Die Reichweite der Wirksamkeit von medienbezogener Limitation ist von der Art des Mediums abhängig. Bereits durch die kleine Veränderung eines Mediums kann dessen begrenzende Wirkung auf die Erfahrungskreation ein Stück weit geöffnet werden. Dies zeigt die Entwicklungsgeschichte des Telefons von einem Medium mit zunächst in der Anwendung kontextueller Logik zu einem Medium, das sich zunehmend in ein Medium mit vorwiegend organischer Logik wandelt. So waren die ersten Telefonapparate meist im Flur fest an der Wand befestigt, sodaß Telefonate an einem eher unfreundlich Ort in der Wohnung und im Stehen geführt wurden, was neben der Beachtung der Kosten sicher auch zu einem knapp gehalteten Wortwechsel in Anpassung an das Medium Telefon beitrug. Im Sinne des situativen Potentials von Design wurden Standapparate gestaltet, die es mit einigen Metern Zusatzkabel ermöglichten, eine bequeme Stellung beim Telefonieren einzunehmen und in Ruhe sowie sprachlicher Ausführlichkeit zu telefonieren. Der Markterfolg von schnurlosen Telefonen und Handys zeigt, daß Menschen die Limitation, die ihnen durch ortsgebundene Telefonapparate auferlegt ist, durchbrechen wollen. In Zukunft wird das Telefonieren wahrscheinlich mittels eines kleinen Gerätes, das als Kombination von Ohr- und Halsschmuck zu tragen ist, erfolgen können und zum Medium mit organischer Logik mutieren, das außer den Gebühren von der technischen Seite her nur eine schwache Limitation für die Erfahrungskreation vorgibt. Eine stärkere Limitation bleibt durch das Medien-Schema, das ein Mensch mit dem Telefonieren verbindet, bestehen. Zahlreiche Forschungen zur Telekommunikation belegen, daß sich viele Menschen wegen fehlendem Blickkontakt zum Gesprächspartner bei Telefonaten verunsichert fühlen oder sich besser mit zusätzlichem Einsatz von Körpersprache und Redepausen ausdrücken können, als durch die auf verbale Kommunikation reduzierte Telefonsprache. Ihnen könnte in Zukunft das Bildtelefon zur Öffnung ihres negativ besetzten Telefon-Medien-Schemas verhelfen.

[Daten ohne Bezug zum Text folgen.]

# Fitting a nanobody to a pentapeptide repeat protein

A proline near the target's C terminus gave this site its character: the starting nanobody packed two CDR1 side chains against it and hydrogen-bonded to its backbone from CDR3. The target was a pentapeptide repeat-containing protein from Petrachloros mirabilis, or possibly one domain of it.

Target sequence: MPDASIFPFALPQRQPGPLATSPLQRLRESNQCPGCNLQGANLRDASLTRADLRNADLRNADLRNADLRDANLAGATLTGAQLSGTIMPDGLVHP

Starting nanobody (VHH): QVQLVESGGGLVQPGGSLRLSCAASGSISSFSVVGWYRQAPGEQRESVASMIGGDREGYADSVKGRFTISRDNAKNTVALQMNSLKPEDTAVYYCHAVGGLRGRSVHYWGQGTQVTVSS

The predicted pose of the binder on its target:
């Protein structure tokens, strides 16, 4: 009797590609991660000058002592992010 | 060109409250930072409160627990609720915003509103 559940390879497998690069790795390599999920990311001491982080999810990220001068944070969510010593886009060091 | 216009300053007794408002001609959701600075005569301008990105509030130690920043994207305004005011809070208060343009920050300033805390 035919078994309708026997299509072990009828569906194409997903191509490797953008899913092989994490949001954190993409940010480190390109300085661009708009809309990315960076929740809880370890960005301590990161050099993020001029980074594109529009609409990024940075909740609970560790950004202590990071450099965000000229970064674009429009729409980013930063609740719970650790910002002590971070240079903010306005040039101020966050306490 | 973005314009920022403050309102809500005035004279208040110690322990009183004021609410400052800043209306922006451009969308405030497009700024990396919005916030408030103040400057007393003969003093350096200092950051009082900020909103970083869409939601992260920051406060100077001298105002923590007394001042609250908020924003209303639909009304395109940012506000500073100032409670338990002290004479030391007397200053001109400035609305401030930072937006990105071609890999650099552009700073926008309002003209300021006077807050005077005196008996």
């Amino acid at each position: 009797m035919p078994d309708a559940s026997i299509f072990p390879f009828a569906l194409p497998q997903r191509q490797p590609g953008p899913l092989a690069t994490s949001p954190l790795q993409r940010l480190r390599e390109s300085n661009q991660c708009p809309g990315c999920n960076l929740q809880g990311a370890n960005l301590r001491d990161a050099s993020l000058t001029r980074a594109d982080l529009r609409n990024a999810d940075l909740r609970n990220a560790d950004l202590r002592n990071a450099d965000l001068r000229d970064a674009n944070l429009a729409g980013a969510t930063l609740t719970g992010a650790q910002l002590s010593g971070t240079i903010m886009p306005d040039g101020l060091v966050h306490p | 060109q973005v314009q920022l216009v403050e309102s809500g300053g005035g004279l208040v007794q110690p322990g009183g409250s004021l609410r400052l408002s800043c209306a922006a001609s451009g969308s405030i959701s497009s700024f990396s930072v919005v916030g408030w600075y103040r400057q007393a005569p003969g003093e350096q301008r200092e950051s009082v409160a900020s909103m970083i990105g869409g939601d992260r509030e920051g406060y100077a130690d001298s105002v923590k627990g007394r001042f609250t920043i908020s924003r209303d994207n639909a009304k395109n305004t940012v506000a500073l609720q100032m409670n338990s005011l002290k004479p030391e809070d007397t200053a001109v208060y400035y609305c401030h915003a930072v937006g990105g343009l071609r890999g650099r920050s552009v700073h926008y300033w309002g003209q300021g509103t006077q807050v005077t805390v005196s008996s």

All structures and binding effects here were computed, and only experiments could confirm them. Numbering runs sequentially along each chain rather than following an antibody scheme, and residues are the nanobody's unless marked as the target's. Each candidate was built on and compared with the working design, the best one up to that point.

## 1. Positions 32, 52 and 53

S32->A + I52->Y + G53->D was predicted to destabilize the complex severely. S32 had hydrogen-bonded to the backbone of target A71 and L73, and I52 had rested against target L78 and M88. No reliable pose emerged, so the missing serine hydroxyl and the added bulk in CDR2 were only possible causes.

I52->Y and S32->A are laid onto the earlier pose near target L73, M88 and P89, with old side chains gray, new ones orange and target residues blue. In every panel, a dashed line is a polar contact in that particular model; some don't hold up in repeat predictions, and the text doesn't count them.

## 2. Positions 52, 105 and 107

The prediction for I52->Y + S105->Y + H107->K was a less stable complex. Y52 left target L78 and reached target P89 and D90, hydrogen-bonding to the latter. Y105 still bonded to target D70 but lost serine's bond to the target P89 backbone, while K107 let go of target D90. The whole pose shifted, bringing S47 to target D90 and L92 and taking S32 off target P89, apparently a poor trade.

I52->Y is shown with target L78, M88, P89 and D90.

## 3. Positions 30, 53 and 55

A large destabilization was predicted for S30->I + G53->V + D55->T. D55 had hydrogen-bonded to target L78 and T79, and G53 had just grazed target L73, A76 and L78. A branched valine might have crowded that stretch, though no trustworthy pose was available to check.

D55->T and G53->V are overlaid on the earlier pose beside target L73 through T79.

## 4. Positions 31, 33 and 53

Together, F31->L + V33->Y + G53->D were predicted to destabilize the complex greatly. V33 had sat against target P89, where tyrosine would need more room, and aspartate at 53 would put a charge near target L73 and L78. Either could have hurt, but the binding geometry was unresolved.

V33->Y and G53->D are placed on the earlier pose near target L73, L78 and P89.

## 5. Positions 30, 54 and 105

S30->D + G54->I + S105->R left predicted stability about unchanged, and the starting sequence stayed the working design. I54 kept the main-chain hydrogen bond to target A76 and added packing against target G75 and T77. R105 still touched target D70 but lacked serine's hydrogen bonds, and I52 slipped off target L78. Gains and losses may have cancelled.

Das Dorfleben ist mit einer kontextuellen Logik verbunden, die es für Menschen ohne Auto erschwert, ihre Einkäufe zu erledigen, denn die örtlichen Tante-Emma-Läden sind meist nicht mehr rentabel zu betreiben. An dieser Problemstellung kann das situative Potential von Design mit Ausrichtung auf die emanzipative Perspektive ansetzten. Ein Pilotprojekt, das diese Limitation öffnen könnte, besteht bereits. Es läuft seit 1999 in einem Dorf in der Lüneburger Heide. Dort wurde ein Online-Laden eingerichtet, der ein kleines Sortiment an Waren bereithält und mit einem Großmarkt in der nächsten Stadt kooperiert. Die Kunden können die Ware entweder direkt in dem Laden einkaufen, falls diese noch vorrätig ist und zum Sortiment gehört, oder sie können ihre Einkaufswünsche in ein Computer-Terminal eingeben. Dieses sendet die Daten an den Großmarkt, von wo aus die Waren sortiert, in Rechnung gestellt und an den Kunden transportiert werden. Letzteres übernehmen die Angestellten im Wechsel und bringen die Ware auf dem Heimweg nach Ladenschluß zum Kunden.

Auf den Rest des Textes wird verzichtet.